WORK TASK:
Please repeat, unchanged, the lines at the top of the listing below, ending with the one that has "Here is the".

DATA FOR PROCESSING:
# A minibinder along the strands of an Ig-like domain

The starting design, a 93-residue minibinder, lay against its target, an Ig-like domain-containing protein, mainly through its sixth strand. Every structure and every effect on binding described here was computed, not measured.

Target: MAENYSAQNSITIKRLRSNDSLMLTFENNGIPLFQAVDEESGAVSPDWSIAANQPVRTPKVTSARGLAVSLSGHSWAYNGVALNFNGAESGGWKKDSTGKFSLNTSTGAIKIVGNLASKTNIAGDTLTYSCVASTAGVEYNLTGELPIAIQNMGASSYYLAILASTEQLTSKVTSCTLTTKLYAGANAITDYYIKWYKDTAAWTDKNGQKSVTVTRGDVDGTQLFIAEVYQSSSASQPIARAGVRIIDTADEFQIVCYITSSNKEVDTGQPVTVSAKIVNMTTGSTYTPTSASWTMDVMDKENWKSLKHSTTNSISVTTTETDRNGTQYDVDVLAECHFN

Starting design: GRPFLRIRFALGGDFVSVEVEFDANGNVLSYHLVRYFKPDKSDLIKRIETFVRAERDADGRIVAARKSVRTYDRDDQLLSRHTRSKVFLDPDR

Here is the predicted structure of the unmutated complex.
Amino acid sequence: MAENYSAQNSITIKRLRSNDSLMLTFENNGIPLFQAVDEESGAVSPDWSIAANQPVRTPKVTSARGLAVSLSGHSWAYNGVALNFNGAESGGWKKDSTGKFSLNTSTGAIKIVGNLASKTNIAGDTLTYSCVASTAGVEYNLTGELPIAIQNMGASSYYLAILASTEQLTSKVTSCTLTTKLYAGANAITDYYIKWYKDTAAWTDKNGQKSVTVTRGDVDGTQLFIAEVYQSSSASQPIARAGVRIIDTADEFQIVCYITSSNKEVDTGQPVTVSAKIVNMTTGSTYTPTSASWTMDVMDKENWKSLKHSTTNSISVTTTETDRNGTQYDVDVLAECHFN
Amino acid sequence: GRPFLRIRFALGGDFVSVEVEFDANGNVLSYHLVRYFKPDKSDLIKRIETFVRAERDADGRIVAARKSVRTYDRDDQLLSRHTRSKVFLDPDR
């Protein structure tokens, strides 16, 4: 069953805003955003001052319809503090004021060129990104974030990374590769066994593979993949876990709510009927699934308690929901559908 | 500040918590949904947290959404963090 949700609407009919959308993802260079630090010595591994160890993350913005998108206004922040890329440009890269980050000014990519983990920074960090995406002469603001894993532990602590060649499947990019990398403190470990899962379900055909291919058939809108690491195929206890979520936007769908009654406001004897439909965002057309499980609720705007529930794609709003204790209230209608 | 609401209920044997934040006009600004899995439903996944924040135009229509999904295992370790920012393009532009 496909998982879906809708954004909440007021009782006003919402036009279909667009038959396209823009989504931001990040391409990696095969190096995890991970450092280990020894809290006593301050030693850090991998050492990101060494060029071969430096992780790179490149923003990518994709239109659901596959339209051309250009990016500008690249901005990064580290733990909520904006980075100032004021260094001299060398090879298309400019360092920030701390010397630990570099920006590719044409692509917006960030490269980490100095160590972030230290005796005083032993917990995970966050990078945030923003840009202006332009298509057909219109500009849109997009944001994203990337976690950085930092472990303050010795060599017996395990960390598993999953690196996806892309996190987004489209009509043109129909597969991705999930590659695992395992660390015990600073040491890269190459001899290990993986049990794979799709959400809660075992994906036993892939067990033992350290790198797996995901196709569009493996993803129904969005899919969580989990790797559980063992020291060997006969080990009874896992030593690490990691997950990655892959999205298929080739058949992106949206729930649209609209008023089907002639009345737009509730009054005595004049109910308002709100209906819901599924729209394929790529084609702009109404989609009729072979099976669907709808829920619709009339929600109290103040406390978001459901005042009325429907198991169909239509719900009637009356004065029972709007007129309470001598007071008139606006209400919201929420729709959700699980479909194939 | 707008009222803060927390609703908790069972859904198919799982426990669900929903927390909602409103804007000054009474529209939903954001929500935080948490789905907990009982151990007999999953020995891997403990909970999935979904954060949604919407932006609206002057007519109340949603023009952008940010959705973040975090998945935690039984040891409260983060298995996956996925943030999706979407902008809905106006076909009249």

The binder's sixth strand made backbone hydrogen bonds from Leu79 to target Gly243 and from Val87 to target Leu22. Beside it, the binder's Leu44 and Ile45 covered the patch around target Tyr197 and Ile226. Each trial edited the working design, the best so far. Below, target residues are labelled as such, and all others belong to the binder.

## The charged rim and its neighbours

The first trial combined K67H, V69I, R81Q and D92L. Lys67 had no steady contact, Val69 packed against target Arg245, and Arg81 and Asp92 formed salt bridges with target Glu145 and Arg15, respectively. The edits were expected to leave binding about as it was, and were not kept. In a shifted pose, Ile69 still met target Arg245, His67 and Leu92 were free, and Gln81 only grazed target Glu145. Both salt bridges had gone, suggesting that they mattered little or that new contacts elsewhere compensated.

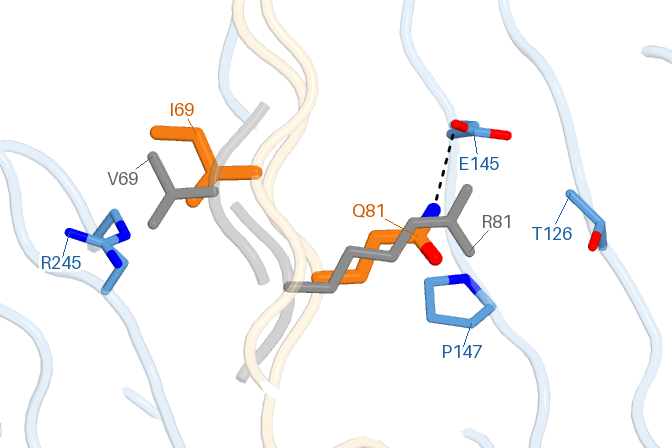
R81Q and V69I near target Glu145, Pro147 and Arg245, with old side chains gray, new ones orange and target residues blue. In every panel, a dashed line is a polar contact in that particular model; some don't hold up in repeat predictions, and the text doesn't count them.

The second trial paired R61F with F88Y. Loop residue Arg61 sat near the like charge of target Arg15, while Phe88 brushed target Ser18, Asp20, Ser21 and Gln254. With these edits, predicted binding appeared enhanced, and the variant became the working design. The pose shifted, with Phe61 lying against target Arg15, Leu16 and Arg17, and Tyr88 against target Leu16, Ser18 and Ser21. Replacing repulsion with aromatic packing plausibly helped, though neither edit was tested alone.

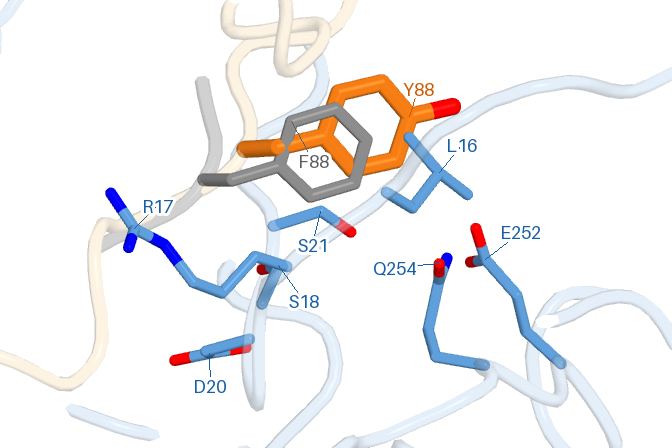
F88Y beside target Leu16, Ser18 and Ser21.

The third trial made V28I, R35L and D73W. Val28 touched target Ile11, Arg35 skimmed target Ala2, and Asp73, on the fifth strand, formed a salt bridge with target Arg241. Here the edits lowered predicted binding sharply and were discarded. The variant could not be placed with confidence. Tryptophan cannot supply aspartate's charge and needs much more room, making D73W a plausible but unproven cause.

OUTPUT FOR THIS EXERCISE:
# A minibinder along the strands of an Ig-like domain

The starting design, a 93-residue minibinder, lay against its target, an Ig-like domain-containing protein, mainly through its sixth strand. Every structure and every effect on binding described here was computed, not measured.

Target: MAENYSAQNSITIKRLRSNDSLMLTFENNGIPLFQAVDEESGAVSPDWSIAANQPVRTPKVTSARGLAVSLSGHSWAYNGVALNFNGAESGGWKKDSTGKFSLNTSTGAIKIVGNLASKTNIAGDTLTYSCVASTAGVEYNLTGELPIAIQNMGASSYYLAILASTEQLTSKVTSCTLTTKLYAGANAITDYYIKWYKDTAAWTDKNGQKSVTVTRGDVDGTQLFIAEVYQSSSASQPIARAGVRIIDTADEFQIVCYITSSNKEVDTGQPVTVSAKIVNMTTGSTYTPTSASWTMDVMDKENWKSLKHSTTNSISVTTTETDRNGTQYDVDVLAECHFN

Starting design: GRPFLRIRFALGGDFVSVEVEFDANGNVLSYHLVRYFKPDKSDLIKRIETFVRAERDADGRIVAARKSVRTYDRDDQLLSRHTRSKVFLDPDR

Here is the predicted structure of the unmutated complex.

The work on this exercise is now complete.